When it’s done well, interior monologue is one of the most elegant ways of establishing and developing character. You, as the writer, climb right into Sally’s or Esteban’s or (on occasion) the dog’s head. You take notes and these you transcribe for the person who will read the story you’re writing.[1. Often literary scholars talk about James Joyce and Ulysses (1922) when they talk about interior monologue, but you may remember that Ulysses is on my list of literary sacred cows, so I won’t talk about it here except to say: Joyce doesn’t deserve any special credit for developing interior monologue as a device. Tolstoy used it very effectively fifty years earlier in Anna Karenina (1877).]
There are many examples out there of really badly done interior monologue, but I have been reading Cathleen Schine’s The Love Letter (1995), and I keep running into good ones. The novel is about Helen and a mysterious, utterly charming and anonymous love letter that shows up out of the blue addressed to no one in particular. Helen is a very complex character, one I can’t quite like but can’t dismiss, either, which says to me that Schine has managed to get this Helen of hers under my skin. She is frivolous in many ways and she’s unapologetically selfish; she gets her kicks by arranging her people around herself like so many adoring dolls. Once in a while she remembers that they aren’t really dolls and improves her behavior, but it doesn’t last. She gets away with this because she’s pretty and pleasant; not many people see through her, and those who do seem to accept her for what she is. A lot of this is established through bits of interior monologue like this one (pay attention to the central metaphor especially):
“Helen […] went back to thinking of the letter, for the anonymous, wayward love letter was, whatever she might tell herself, on her mind. It had become a nuisance overnight, a houseguest that would not leave, would never leave; but wouldn’t come downstairs for breakfast either. The letter was a useless hanger-on. But it did hang on, disturbing her privacy. Go away, she thought. Get a job. Take a course at the New School.”
Helen has a talent for simply turning away from people who become too much work, but she can’t get this anonymous letter and its mysterious author out of her head, and she resents it. The metaphor of an unwanted houseguest provides particular insights into Helen’s view of the world. Not only does she want the houseguest to go away, she has particular goals for this person (a job, a degree). This is funny, but it’s also very telling.
Helen might have compared the love letter to an overdue bill, or a pile of ironing, or the pinging sound coming from the refrigerator, but her mind produces a human being, and more than that: a human being who isn’t easily manipulated. The novel is about Helen recognizing some unpleasant things in herself, and deciding whether or not she wants to change them.
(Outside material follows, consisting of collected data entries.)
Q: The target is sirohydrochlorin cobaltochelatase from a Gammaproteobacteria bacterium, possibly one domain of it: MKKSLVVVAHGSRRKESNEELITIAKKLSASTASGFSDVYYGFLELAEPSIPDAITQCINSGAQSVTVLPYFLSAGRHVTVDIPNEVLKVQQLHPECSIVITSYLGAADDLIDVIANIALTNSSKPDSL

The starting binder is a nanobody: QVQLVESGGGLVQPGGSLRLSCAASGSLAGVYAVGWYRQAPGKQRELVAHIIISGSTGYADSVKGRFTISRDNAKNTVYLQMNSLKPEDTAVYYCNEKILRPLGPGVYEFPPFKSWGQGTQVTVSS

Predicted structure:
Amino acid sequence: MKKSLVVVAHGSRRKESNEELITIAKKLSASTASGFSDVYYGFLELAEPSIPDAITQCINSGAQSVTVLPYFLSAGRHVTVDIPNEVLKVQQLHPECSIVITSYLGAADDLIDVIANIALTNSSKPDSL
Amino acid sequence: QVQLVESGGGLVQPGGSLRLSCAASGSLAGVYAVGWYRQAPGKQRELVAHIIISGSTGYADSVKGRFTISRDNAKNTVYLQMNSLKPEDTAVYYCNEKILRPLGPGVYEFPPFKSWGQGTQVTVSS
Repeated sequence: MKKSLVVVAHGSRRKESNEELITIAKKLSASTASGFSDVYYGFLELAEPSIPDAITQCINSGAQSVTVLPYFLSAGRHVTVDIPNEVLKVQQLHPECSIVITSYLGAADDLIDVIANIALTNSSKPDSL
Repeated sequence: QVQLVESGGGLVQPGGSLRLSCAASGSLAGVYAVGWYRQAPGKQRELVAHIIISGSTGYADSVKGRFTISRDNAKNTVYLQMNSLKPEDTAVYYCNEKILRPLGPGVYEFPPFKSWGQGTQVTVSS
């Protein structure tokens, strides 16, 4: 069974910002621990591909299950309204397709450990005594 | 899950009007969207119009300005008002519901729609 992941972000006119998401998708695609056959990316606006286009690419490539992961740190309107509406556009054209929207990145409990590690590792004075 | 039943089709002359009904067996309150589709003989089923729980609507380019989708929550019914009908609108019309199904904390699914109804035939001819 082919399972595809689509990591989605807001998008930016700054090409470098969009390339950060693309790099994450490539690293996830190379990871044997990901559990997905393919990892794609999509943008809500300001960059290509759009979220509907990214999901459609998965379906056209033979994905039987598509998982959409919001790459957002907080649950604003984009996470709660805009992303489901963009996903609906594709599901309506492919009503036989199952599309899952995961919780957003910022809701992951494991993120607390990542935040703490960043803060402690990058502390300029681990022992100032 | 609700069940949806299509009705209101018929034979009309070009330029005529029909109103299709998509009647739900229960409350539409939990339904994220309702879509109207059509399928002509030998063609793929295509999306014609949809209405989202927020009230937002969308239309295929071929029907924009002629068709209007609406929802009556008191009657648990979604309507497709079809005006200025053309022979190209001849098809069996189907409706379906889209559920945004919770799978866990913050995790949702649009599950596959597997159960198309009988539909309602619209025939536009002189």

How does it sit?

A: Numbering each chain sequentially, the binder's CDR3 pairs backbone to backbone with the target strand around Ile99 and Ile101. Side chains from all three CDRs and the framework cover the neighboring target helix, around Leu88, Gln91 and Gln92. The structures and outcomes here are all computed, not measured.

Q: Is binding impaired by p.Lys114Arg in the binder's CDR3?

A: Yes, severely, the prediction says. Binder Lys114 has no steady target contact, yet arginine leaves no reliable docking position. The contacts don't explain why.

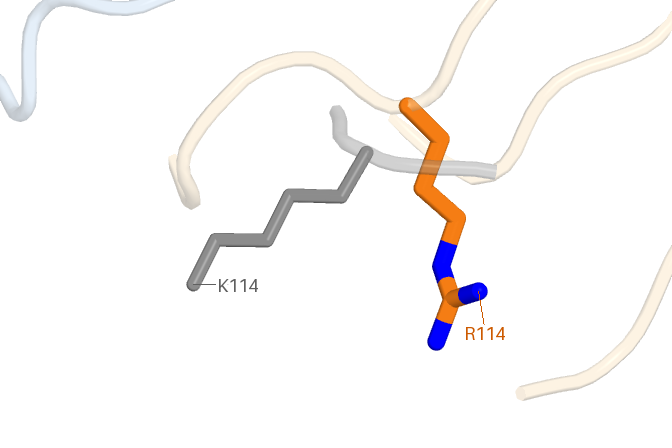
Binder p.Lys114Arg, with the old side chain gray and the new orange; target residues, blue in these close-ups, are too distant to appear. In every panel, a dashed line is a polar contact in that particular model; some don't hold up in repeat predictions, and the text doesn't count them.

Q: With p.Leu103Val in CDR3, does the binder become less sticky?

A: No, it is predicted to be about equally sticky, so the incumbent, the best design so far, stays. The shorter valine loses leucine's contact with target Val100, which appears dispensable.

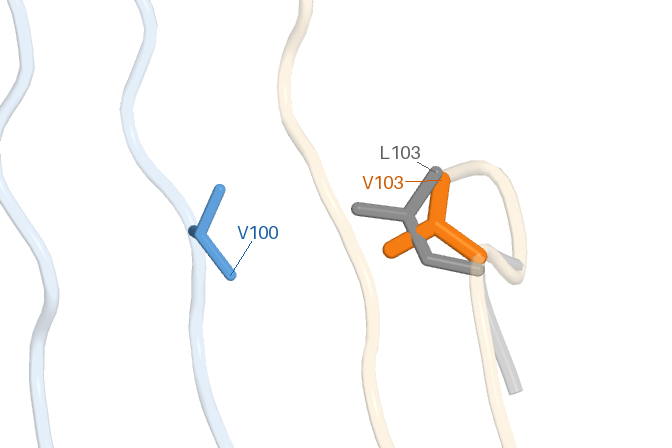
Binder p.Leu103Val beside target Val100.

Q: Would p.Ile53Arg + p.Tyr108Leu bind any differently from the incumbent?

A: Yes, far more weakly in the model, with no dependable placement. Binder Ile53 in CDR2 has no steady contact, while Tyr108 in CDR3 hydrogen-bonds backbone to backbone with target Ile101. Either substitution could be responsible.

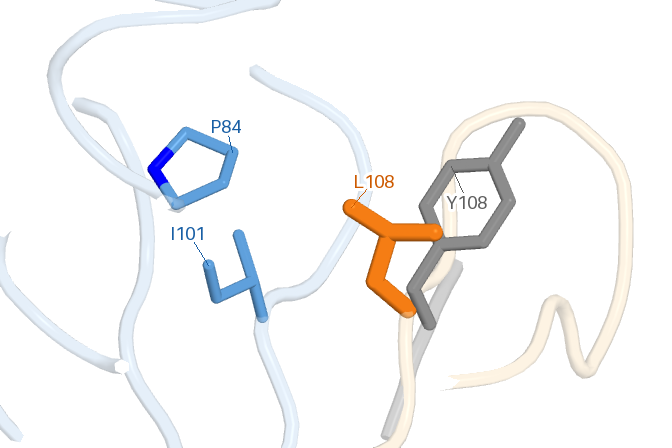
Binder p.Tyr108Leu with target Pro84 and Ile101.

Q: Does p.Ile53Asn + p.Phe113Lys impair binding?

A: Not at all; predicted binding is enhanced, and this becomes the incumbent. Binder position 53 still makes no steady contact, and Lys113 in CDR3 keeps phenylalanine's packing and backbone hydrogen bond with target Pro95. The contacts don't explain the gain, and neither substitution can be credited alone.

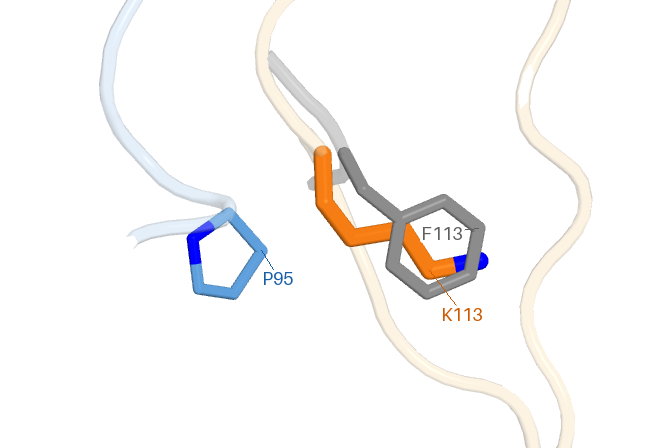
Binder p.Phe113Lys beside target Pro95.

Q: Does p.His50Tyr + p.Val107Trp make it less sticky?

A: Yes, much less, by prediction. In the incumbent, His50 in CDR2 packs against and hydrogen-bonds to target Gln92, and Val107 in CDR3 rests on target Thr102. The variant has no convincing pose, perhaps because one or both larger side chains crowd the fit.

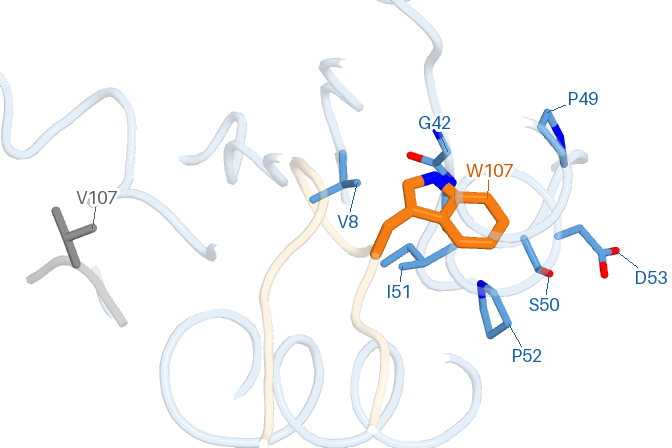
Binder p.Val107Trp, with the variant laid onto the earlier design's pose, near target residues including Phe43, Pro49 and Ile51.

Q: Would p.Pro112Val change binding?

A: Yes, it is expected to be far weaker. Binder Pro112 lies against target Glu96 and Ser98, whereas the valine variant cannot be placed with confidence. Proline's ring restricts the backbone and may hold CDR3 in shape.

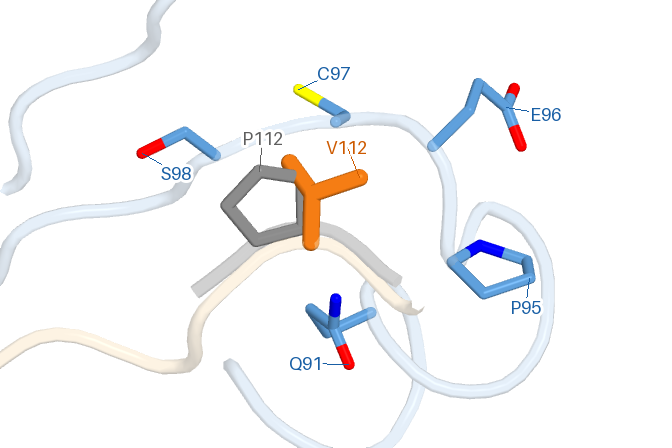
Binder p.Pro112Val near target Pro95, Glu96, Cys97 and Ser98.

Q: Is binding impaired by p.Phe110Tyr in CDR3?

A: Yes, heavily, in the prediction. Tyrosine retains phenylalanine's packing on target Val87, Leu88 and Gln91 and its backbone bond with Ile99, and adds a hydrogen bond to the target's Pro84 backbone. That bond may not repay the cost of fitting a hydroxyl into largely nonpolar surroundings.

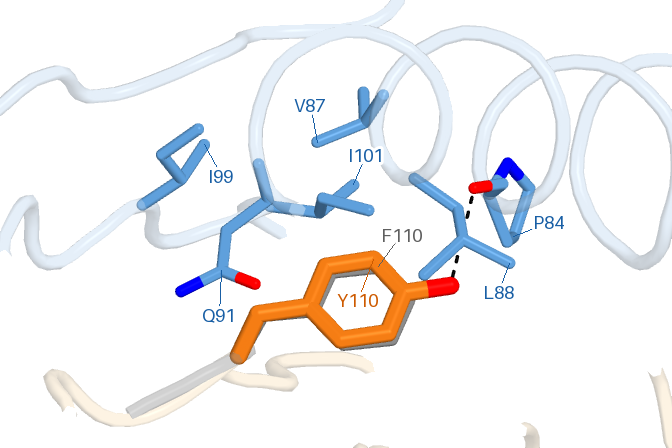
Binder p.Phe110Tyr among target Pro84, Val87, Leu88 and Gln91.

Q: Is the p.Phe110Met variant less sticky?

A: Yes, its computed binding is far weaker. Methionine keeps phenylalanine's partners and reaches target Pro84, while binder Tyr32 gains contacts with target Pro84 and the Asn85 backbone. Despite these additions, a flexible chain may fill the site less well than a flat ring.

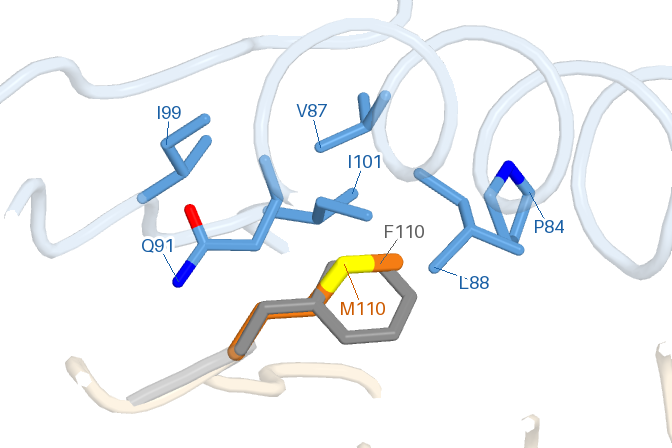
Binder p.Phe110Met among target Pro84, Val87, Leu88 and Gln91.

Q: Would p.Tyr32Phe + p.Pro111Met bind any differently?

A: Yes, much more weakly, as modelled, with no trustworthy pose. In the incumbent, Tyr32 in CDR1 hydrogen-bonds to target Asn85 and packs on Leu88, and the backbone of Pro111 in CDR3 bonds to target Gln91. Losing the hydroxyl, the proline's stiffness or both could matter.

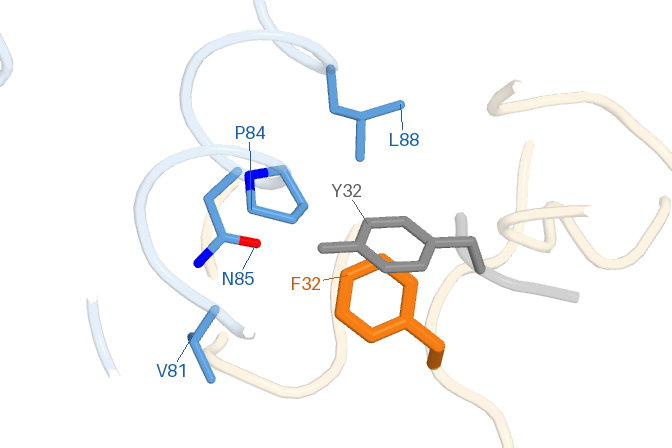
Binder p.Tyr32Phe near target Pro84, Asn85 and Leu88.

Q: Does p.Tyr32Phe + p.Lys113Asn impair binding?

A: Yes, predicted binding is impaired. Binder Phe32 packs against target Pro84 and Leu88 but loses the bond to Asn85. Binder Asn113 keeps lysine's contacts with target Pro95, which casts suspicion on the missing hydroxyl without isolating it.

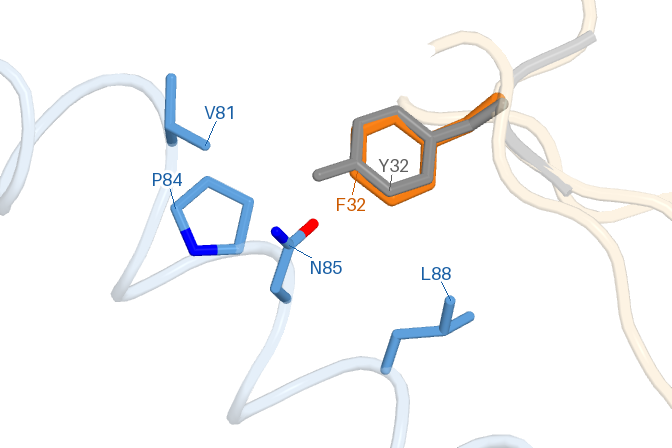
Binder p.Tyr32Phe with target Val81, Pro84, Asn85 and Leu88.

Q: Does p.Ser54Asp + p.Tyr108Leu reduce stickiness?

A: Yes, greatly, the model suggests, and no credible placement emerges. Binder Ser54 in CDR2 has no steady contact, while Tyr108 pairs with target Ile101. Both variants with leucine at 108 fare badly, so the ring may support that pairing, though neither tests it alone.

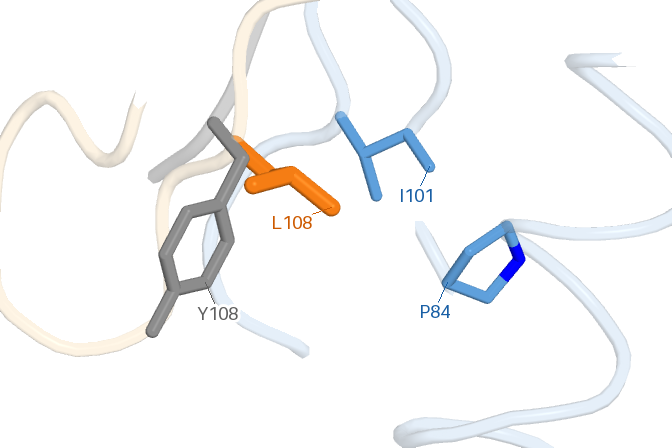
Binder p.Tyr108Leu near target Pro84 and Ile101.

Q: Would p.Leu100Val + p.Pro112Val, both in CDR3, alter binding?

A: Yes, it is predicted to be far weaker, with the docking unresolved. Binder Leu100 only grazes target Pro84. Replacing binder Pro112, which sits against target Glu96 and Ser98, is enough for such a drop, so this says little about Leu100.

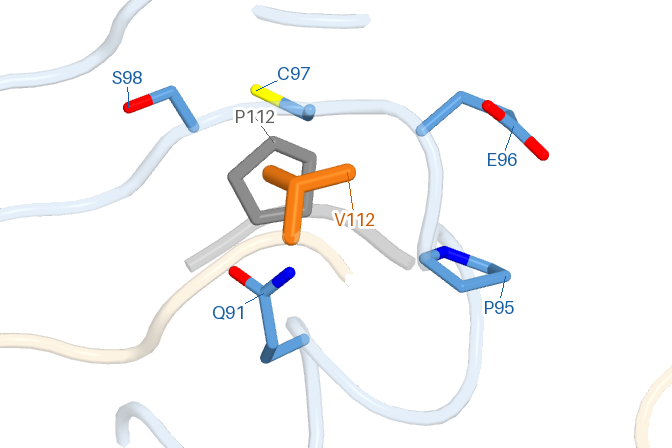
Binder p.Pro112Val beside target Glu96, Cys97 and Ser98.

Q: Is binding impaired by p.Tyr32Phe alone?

Metaphor is such an intrinsic part of the way we tell stories that generally they happen below the level of consciousness. As a writer struggling with a character who won’t come into focus, you might be able to make some progress by eliciting metaphors. For example, other people in this novel come across the letter and imagine, for a short time, that it is meant for them. We don’t hear their interior monologues, but as the supreme being in this universe you’re creating, you can listen for one. Maybe the shy teenager sees the letter as a gift that will unwrap itself in time to reveal her heart’s desire. A jealous husband might jump to the conclusion that someone wrote the letter to his own wife, and for him that sheet of paper is as thin and transparent as last year’s snakeskin.
We talk about close reading, which is where metaphors come to the surface and make demands of the reader, but close reading is also something the writer needs to do. Writing is both mask and unveiling, according to E.B. White[2. Mr. White is another writer on my love/hate relationship list, along with James Joyce, Wallace Stegner, and D.H. Lawrence.] and metaphor — especially within interior monologue — is one place where that sleight of hand happens.